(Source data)
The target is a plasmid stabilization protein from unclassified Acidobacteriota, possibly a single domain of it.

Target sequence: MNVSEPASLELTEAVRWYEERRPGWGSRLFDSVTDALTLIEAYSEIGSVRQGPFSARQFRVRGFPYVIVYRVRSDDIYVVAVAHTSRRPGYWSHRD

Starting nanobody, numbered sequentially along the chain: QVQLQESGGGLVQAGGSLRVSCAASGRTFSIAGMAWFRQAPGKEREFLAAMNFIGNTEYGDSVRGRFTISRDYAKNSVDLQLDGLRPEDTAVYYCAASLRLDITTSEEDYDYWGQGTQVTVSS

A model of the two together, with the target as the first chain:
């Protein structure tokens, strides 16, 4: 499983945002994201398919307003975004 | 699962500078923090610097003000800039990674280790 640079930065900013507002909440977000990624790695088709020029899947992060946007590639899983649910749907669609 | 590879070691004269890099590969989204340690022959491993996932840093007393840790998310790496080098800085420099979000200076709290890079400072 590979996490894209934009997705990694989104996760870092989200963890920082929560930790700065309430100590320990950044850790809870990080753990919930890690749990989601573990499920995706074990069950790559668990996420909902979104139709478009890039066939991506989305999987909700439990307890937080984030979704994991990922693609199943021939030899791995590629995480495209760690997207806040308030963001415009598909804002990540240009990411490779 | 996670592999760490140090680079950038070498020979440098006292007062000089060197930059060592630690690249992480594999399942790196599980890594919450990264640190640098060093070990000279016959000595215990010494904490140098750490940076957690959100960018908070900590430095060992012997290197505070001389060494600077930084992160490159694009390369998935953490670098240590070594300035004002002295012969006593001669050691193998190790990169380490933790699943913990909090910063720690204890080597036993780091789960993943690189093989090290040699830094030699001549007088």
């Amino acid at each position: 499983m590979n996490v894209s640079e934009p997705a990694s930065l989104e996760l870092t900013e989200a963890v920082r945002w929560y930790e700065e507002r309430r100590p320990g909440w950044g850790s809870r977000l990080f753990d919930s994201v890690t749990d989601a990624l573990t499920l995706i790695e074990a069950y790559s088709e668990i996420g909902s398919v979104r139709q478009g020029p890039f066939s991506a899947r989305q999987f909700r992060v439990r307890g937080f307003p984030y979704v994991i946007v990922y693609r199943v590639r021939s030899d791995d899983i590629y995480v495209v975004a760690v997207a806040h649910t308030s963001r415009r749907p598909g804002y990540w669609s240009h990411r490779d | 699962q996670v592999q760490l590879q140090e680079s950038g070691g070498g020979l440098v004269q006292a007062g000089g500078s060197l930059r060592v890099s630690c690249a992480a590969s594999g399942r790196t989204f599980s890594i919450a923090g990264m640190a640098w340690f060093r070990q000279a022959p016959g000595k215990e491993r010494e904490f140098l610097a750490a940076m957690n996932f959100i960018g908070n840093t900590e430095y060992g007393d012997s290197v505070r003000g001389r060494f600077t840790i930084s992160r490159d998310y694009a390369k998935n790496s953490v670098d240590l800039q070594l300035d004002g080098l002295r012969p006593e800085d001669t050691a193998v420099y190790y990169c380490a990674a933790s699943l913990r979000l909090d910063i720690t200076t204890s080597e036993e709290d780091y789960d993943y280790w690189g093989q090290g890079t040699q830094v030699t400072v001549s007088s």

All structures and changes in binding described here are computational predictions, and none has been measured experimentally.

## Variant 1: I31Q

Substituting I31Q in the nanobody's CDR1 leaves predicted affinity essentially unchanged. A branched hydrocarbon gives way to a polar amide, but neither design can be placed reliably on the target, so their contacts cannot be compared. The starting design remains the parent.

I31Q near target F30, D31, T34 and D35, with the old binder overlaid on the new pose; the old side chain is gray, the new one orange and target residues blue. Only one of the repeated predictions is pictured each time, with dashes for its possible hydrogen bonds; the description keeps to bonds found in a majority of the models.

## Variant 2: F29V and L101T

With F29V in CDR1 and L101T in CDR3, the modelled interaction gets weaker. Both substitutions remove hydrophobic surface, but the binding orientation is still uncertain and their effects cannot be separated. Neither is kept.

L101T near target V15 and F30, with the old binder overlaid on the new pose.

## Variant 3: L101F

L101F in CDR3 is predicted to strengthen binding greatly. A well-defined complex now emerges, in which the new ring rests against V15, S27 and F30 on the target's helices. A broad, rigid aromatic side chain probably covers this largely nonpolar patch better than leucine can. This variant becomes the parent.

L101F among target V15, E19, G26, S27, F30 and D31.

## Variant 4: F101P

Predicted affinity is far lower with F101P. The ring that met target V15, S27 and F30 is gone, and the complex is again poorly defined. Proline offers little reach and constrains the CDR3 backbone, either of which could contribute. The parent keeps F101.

--

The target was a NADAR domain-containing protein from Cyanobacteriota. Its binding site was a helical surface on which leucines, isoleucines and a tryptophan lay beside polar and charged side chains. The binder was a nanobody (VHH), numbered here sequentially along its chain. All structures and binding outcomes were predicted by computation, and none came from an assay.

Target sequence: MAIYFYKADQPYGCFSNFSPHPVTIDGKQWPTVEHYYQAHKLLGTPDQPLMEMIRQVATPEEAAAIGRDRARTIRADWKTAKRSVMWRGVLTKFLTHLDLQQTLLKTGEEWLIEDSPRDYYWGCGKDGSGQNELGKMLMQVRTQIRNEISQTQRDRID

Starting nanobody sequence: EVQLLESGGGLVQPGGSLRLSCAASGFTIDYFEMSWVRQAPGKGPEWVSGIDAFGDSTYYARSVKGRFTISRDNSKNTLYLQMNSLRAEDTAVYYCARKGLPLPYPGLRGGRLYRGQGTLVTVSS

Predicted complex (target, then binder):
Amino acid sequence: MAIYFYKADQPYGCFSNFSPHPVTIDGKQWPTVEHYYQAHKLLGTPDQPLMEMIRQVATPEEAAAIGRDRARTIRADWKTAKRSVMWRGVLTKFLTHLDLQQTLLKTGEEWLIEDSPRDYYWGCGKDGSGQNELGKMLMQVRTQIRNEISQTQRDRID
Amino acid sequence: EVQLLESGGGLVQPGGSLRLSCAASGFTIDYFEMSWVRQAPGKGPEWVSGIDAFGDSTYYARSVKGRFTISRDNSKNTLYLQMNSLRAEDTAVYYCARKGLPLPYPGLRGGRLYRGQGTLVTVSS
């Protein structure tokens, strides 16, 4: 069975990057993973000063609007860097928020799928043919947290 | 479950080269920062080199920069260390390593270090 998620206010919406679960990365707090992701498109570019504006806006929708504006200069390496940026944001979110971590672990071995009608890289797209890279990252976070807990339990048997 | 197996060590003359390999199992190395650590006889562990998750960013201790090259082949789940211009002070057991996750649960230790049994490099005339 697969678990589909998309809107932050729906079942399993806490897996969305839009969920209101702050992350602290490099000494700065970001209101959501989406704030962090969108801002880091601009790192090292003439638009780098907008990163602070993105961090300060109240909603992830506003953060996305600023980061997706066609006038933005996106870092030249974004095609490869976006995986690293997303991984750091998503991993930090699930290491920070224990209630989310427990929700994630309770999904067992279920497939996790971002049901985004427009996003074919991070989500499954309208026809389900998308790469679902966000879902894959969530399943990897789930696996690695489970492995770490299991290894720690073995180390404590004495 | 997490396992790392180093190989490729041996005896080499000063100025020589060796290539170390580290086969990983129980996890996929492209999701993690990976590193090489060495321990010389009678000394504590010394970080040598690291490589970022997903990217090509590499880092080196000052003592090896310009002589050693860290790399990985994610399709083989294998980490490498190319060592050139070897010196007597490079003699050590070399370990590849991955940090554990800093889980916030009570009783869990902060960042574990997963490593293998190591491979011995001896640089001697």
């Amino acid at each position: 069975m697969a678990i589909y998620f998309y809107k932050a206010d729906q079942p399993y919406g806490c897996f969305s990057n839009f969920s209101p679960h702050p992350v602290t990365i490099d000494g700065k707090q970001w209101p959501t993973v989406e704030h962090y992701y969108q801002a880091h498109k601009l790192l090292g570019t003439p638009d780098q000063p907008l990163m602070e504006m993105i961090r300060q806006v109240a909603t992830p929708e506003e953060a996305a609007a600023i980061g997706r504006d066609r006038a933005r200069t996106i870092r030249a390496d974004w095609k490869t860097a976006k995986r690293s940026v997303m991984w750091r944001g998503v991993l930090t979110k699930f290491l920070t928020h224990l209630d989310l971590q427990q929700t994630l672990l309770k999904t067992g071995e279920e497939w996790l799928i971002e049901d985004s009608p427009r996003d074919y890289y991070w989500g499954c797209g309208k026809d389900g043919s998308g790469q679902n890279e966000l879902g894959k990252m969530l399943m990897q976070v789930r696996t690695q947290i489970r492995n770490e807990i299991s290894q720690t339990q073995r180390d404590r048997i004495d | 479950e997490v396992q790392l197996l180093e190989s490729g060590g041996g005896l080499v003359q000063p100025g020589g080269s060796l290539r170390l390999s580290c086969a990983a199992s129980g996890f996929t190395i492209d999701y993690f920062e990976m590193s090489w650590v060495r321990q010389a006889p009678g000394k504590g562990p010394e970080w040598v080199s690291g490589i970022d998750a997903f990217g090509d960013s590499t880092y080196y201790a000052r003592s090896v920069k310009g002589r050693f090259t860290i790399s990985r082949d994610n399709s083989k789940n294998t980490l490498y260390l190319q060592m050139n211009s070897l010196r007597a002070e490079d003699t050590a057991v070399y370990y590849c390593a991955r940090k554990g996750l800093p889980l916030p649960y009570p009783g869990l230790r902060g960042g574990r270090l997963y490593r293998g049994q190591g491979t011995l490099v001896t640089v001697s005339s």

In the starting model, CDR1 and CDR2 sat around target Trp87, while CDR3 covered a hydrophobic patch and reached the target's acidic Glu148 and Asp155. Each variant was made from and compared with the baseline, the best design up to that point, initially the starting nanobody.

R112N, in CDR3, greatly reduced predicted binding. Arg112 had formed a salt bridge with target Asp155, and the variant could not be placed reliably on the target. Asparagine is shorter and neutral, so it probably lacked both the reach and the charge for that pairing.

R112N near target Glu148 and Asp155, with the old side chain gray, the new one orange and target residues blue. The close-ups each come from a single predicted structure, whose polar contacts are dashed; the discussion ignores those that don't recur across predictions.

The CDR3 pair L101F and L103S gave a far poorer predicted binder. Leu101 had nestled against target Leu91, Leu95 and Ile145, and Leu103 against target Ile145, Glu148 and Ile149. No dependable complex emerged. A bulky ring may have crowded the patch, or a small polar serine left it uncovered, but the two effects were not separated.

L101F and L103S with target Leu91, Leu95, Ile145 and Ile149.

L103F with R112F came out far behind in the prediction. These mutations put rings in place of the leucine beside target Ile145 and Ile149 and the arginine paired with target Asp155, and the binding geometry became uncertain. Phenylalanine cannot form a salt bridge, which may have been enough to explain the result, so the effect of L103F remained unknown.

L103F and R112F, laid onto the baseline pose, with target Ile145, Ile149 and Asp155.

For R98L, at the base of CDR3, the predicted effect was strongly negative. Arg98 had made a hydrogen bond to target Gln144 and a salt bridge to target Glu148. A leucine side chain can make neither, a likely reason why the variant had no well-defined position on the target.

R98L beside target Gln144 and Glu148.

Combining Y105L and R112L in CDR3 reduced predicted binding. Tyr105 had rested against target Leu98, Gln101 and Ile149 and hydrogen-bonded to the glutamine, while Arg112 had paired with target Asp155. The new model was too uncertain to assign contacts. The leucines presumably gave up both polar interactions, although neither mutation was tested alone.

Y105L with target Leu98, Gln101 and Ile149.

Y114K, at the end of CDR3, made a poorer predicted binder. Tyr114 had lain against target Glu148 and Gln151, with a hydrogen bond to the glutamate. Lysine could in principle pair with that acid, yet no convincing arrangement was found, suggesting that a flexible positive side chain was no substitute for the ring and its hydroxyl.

...

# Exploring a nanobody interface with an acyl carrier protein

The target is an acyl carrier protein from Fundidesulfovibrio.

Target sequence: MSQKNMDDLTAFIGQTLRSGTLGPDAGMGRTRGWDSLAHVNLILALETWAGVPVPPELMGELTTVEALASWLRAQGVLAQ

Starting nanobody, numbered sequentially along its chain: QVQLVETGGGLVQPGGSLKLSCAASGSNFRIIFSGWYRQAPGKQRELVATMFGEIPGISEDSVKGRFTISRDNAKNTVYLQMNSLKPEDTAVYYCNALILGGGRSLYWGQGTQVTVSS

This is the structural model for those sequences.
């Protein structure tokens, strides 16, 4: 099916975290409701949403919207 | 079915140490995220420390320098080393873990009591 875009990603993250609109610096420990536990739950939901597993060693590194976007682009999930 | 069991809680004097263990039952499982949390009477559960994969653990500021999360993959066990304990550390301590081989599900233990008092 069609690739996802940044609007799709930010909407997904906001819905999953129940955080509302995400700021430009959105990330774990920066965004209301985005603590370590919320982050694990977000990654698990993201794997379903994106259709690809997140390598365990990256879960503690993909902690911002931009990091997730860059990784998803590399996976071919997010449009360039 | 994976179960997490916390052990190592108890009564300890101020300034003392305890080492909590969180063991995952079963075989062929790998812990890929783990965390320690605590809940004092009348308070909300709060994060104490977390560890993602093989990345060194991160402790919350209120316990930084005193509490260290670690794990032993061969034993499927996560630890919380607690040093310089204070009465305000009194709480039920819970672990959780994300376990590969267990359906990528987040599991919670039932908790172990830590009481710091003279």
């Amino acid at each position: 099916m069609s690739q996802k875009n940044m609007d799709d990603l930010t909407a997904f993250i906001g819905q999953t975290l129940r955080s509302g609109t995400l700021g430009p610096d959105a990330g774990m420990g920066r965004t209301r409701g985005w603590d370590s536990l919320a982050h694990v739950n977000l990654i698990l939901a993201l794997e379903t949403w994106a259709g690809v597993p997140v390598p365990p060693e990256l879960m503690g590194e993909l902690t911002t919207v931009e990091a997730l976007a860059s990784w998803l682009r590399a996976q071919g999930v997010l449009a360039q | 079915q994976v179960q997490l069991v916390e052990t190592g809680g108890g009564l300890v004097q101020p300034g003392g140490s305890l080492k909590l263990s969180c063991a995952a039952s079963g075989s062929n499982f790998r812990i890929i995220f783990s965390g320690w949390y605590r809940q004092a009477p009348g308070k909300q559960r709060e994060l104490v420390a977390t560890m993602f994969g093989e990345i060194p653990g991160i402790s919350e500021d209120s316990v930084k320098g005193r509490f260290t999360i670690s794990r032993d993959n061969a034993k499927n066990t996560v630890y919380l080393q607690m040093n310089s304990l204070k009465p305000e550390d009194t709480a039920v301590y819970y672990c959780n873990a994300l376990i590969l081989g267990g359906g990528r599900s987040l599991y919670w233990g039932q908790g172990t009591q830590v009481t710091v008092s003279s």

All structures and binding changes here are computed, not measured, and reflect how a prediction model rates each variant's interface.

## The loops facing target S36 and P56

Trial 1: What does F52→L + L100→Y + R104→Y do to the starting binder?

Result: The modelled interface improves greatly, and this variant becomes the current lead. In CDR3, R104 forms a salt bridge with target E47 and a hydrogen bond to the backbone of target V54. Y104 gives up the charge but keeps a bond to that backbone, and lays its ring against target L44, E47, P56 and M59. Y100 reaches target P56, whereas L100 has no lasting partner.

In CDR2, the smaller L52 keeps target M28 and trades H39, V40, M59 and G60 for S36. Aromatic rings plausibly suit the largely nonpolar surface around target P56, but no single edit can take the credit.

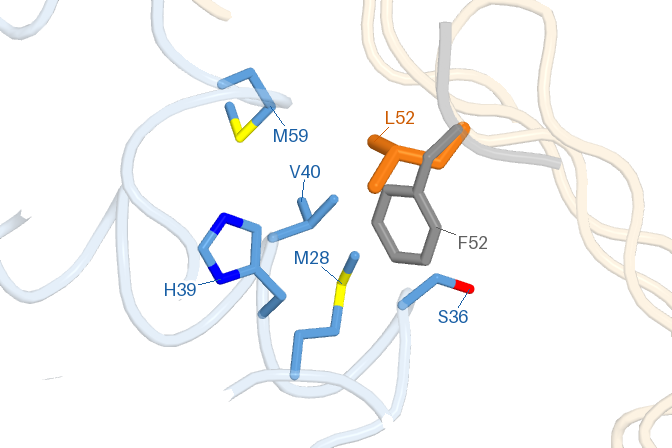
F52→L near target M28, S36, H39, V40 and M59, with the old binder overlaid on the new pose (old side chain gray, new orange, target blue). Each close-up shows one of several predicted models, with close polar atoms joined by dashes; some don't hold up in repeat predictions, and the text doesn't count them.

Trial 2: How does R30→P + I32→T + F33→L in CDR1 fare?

*EXERCISE BRIEF:*
Could you transcribe the entries above word for word, from the line with "## Variant 4: F101P" down to the line with "Predicted affinity is", keeping both?

*REPLY:*
## Variant 4: F101P

Predicted affinity is far lower with F101P. The ring that met target V15, S27 and F30 is gone, and the complex is again poorly defined. Proline offers little reach and constrains the CDR3 backbone, either of which could contribute. The parent keeps F101.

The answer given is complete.